ASSIGNED TASK —
Check each line of the entries for "orange" and report the ones that have it.

========

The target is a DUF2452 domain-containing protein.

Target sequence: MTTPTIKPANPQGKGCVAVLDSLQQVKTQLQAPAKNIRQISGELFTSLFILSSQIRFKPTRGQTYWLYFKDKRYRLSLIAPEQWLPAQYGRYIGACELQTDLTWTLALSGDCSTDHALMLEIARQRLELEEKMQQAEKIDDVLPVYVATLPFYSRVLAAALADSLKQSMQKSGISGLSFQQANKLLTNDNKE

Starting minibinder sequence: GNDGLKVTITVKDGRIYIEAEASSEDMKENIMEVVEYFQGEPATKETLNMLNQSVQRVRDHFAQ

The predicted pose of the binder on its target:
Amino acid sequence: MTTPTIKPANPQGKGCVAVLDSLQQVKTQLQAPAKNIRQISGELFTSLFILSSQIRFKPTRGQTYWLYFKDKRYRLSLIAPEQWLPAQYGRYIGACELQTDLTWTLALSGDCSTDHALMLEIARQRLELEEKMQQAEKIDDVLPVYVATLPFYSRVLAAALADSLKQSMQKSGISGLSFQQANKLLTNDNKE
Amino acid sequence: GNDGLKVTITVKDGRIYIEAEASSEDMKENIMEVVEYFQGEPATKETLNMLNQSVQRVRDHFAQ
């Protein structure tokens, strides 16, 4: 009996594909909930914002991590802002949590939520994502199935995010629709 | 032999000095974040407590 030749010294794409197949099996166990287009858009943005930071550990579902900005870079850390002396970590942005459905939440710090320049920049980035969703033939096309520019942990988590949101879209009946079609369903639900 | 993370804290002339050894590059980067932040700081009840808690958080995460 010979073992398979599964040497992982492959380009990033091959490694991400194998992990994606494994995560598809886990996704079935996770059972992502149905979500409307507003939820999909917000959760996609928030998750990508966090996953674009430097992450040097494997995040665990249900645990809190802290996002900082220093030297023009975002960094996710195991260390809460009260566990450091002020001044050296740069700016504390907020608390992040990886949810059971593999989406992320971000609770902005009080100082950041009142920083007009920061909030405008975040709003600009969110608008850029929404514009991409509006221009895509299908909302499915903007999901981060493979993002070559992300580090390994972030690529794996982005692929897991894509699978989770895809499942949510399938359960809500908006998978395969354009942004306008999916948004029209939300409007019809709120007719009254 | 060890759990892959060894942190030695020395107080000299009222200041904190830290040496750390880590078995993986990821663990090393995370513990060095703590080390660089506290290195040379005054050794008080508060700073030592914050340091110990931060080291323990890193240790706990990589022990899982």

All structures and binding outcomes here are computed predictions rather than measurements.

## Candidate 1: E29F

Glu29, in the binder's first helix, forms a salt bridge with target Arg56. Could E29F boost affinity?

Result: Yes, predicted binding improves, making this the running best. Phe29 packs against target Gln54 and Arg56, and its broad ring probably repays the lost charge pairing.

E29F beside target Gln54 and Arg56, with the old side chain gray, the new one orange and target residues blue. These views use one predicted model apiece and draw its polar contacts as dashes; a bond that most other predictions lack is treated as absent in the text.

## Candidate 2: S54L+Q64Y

========

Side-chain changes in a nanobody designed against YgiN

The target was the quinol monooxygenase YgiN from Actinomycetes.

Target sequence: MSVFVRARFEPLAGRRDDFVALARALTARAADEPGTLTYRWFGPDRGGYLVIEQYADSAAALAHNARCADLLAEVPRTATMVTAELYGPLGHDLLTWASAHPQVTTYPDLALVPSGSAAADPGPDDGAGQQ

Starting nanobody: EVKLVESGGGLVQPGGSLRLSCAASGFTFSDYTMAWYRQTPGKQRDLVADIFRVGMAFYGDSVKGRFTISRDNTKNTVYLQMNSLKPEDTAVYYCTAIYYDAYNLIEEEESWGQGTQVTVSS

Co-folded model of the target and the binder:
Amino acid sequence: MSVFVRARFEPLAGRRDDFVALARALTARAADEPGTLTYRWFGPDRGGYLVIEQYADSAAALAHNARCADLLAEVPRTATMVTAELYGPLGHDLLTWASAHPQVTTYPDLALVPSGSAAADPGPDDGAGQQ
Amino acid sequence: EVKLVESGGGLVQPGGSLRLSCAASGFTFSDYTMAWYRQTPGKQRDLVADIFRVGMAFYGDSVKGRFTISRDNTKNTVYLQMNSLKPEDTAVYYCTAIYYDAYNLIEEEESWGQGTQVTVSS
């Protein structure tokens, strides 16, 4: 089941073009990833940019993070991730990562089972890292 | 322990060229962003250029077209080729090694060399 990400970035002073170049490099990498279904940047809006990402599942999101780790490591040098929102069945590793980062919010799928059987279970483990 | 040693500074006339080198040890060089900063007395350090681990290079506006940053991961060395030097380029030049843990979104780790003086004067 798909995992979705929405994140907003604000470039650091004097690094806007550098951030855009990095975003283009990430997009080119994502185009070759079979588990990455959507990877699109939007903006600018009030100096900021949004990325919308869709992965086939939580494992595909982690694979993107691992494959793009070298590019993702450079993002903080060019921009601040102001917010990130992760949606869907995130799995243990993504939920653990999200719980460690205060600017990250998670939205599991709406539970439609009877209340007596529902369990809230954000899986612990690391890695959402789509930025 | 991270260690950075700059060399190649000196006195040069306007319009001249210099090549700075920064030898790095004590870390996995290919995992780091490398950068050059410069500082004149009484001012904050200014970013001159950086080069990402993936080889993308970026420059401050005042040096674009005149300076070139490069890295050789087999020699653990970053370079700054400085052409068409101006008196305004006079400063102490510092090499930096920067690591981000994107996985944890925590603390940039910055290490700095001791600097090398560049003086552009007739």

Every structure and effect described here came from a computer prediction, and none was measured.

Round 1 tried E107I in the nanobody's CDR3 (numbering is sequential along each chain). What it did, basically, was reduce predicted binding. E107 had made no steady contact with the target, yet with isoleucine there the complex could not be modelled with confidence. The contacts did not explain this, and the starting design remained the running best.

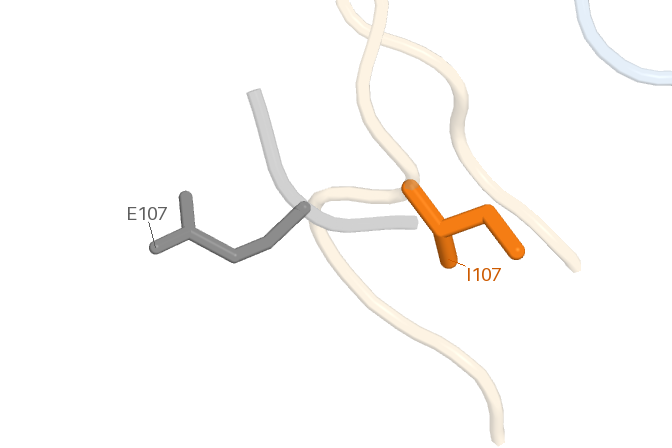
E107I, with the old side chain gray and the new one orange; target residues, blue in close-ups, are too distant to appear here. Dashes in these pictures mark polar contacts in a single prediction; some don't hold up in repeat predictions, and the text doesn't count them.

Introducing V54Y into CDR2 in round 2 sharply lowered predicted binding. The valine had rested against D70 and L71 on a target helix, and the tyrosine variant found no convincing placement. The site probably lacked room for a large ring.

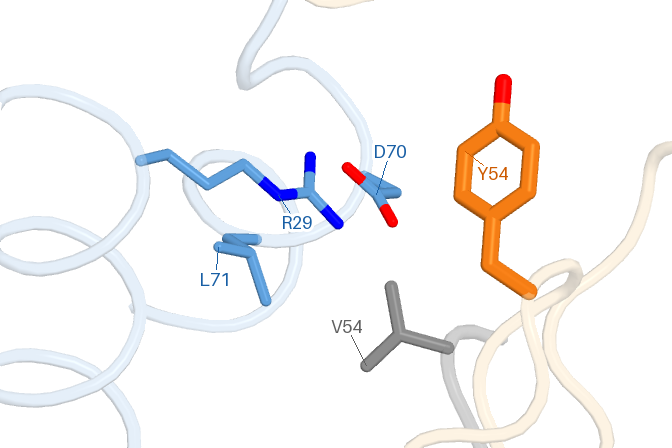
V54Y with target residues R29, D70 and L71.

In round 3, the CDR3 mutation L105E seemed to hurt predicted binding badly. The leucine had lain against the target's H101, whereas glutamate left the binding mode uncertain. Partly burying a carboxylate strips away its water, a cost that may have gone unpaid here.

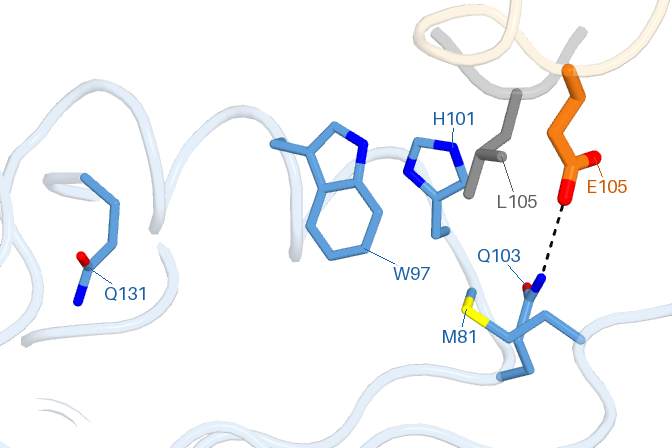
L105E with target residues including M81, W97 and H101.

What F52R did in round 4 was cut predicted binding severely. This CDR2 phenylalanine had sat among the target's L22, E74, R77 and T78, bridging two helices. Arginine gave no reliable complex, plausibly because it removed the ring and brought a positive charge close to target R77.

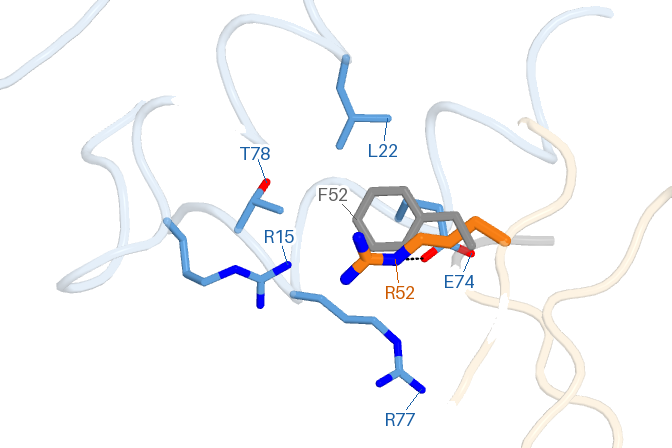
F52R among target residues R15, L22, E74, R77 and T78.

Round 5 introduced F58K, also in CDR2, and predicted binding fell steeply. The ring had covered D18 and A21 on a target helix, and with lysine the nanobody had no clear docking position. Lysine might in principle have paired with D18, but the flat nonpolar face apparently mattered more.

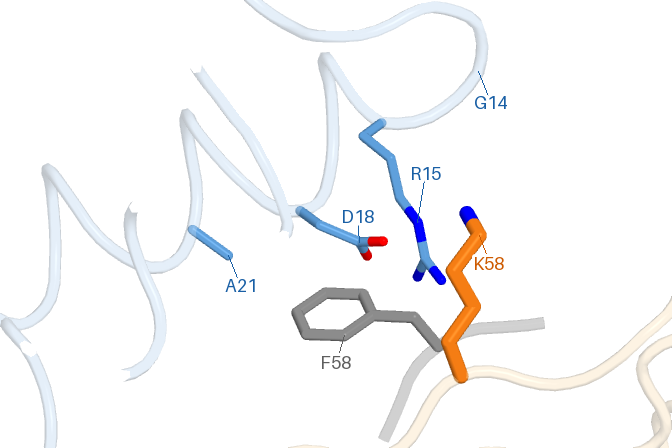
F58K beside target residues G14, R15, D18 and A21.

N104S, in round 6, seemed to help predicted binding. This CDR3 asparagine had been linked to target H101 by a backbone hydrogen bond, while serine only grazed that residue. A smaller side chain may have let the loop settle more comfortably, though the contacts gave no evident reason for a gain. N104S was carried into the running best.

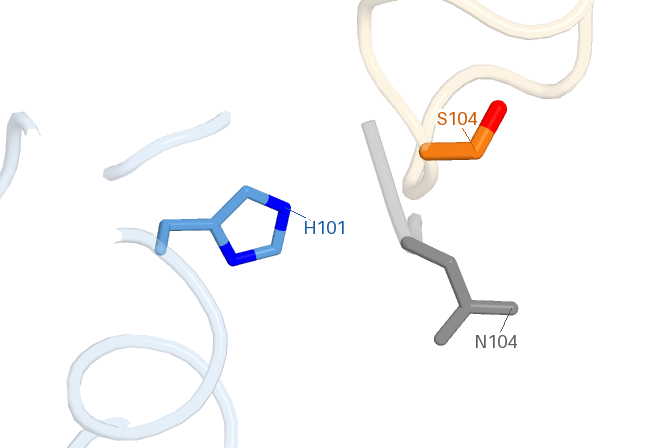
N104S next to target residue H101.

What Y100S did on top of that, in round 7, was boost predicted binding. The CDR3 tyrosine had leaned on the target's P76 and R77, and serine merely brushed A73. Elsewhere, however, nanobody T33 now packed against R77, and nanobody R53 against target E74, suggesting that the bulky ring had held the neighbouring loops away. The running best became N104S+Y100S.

========

TASK ANSWER —
E29F beside target Gln54 and Arg56, with the old side chain gray, the new one orange and target residues blue. These views use one predicted model apiece and draw its polar contacts as dashes; a bond that most other predictions lack is treated as absent in the text.
E107I, with the old side chain gray and the new one orange; target residues, blue in close-ups, are too distant to appear here. Dashes in these pictures mark polar contacts in a single prediction; some don't hold up in repeat predictions, and the text doesn't count them.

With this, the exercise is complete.